# WHAT TO WORK ON
Please copy each line of the data that includes the string "near".

----------------

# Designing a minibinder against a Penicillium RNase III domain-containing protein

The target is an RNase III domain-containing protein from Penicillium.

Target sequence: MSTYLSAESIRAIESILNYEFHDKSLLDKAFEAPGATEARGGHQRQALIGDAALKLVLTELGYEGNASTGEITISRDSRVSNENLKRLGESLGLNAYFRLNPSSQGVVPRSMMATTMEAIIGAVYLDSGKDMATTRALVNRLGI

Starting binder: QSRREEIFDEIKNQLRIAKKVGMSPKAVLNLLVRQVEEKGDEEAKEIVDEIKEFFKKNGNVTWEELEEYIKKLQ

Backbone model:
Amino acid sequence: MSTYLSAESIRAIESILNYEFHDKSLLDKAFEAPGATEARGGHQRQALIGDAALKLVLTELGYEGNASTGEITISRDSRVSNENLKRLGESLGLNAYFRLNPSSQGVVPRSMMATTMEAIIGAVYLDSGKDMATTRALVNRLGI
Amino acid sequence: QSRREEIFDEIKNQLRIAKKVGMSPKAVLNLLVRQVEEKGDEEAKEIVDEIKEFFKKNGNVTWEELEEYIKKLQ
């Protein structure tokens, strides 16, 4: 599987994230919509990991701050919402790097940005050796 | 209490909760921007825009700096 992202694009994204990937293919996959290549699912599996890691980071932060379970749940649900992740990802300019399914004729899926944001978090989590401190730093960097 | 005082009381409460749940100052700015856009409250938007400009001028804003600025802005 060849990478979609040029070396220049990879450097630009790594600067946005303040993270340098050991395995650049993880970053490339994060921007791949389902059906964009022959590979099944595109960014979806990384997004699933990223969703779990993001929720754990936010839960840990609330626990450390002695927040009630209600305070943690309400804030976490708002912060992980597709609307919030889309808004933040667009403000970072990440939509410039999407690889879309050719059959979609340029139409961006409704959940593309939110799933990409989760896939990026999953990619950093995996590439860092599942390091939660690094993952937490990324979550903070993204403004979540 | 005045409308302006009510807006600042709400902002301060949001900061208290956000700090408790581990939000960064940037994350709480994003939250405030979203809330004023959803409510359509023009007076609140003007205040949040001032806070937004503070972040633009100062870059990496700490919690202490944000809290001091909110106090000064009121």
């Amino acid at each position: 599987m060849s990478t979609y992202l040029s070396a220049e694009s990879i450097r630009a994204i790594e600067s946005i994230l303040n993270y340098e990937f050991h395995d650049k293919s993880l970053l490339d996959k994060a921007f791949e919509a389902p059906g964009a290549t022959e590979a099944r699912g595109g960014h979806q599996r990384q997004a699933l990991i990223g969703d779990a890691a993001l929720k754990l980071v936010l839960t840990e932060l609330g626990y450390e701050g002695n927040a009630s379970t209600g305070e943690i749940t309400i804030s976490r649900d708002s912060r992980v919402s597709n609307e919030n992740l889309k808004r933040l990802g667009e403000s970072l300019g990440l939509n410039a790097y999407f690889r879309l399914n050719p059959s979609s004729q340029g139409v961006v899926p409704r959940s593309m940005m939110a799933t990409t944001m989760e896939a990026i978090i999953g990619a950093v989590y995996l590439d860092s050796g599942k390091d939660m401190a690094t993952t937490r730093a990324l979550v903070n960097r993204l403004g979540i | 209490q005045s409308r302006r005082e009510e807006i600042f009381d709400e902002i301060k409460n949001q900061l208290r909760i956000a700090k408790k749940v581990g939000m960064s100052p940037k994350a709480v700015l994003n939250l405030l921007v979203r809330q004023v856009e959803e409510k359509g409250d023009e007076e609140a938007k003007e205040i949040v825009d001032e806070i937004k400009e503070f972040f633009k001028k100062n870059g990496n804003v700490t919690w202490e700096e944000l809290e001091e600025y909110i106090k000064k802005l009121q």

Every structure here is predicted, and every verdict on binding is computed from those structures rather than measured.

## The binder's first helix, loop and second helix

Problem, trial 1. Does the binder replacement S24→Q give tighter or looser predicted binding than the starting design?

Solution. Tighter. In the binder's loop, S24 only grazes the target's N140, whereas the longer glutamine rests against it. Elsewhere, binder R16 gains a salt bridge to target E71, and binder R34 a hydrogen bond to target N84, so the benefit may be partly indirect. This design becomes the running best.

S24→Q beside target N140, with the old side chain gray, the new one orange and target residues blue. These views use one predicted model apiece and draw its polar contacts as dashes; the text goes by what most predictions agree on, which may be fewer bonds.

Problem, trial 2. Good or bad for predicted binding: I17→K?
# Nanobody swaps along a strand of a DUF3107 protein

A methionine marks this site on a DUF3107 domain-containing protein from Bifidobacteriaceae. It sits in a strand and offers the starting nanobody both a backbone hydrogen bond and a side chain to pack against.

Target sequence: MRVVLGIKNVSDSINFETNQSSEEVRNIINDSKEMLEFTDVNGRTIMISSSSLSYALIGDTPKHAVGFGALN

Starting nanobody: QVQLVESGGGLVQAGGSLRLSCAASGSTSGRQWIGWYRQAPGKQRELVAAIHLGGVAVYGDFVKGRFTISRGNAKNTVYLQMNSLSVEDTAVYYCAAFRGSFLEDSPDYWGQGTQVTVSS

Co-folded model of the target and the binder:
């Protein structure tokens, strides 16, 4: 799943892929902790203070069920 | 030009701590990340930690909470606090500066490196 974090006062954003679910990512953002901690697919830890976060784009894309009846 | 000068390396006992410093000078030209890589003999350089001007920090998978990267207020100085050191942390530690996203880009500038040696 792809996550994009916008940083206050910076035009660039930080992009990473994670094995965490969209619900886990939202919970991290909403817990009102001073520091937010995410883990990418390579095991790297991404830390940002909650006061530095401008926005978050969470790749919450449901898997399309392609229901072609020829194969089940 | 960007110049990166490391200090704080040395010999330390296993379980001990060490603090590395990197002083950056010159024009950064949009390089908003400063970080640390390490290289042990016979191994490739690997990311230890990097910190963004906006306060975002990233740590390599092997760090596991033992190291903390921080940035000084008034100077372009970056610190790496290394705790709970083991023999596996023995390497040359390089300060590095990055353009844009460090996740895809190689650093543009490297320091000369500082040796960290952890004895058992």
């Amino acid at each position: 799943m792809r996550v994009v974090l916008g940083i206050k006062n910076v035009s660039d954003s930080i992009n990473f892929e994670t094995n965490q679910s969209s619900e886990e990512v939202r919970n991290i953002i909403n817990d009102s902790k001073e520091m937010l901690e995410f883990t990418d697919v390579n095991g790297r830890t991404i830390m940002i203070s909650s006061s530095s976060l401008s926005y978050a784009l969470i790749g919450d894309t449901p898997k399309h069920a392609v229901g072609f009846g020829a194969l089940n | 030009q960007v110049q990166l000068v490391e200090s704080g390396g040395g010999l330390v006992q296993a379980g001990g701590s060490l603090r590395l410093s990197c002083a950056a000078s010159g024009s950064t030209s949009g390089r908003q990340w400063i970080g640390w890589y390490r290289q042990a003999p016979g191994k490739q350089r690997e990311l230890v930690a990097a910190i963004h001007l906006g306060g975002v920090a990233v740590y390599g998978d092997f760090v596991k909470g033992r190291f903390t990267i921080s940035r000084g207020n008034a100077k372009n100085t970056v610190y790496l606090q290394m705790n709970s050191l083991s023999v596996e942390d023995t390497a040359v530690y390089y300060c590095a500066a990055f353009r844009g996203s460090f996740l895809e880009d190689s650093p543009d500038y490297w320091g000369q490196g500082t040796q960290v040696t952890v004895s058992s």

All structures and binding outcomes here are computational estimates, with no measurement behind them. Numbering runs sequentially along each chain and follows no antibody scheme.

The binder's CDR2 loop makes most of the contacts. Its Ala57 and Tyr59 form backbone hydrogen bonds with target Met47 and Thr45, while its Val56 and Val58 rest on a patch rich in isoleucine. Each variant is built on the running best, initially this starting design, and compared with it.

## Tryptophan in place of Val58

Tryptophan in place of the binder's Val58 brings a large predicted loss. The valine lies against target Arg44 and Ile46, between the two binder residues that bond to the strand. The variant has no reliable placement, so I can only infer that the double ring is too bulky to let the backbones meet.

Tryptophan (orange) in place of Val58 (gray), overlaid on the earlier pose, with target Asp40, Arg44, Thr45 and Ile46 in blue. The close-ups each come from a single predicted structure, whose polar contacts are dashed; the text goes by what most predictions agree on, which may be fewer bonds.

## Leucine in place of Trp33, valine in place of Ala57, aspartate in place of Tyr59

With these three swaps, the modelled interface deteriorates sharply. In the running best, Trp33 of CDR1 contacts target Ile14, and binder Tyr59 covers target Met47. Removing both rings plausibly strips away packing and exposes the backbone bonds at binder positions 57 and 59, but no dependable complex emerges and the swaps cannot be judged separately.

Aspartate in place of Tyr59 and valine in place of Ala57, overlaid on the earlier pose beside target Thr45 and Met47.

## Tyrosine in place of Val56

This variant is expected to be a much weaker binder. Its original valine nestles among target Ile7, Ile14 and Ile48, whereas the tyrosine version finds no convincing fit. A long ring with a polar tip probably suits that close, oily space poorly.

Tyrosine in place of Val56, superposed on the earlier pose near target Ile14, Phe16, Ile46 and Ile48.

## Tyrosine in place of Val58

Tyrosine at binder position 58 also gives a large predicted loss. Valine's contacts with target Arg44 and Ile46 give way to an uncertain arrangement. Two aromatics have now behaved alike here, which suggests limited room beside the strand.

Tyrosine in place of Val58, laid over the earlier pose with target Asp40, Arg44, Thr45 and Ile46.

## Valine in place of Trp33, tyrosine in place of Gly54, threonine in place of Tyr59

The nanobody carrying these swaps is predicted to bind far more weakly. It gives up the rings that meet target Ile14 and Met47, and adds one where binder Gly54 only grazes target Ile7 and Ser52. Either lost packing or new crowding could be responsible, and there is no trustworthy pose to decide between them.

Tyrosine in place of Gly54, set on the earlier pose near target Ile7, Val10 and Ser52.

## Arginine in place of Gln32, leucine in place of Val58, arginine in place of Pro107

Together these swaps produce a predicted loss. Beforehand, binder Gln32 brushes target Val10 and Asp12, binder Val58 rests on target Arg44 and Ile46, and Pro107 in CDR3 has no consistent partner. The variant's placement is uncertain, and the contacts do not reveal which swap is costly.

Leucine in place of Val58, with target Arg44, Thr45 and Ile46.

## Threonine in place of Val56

----------------

# RESULT OF THIS EXERCISE
Tyrosine in place of Val56, superposed on the earlier pose near target Ile14, Phe16, Ile46 and Ile48.
Tyrosine in place of Gly54, set on the earlier pose near target Ile7, Val10 and Ser52.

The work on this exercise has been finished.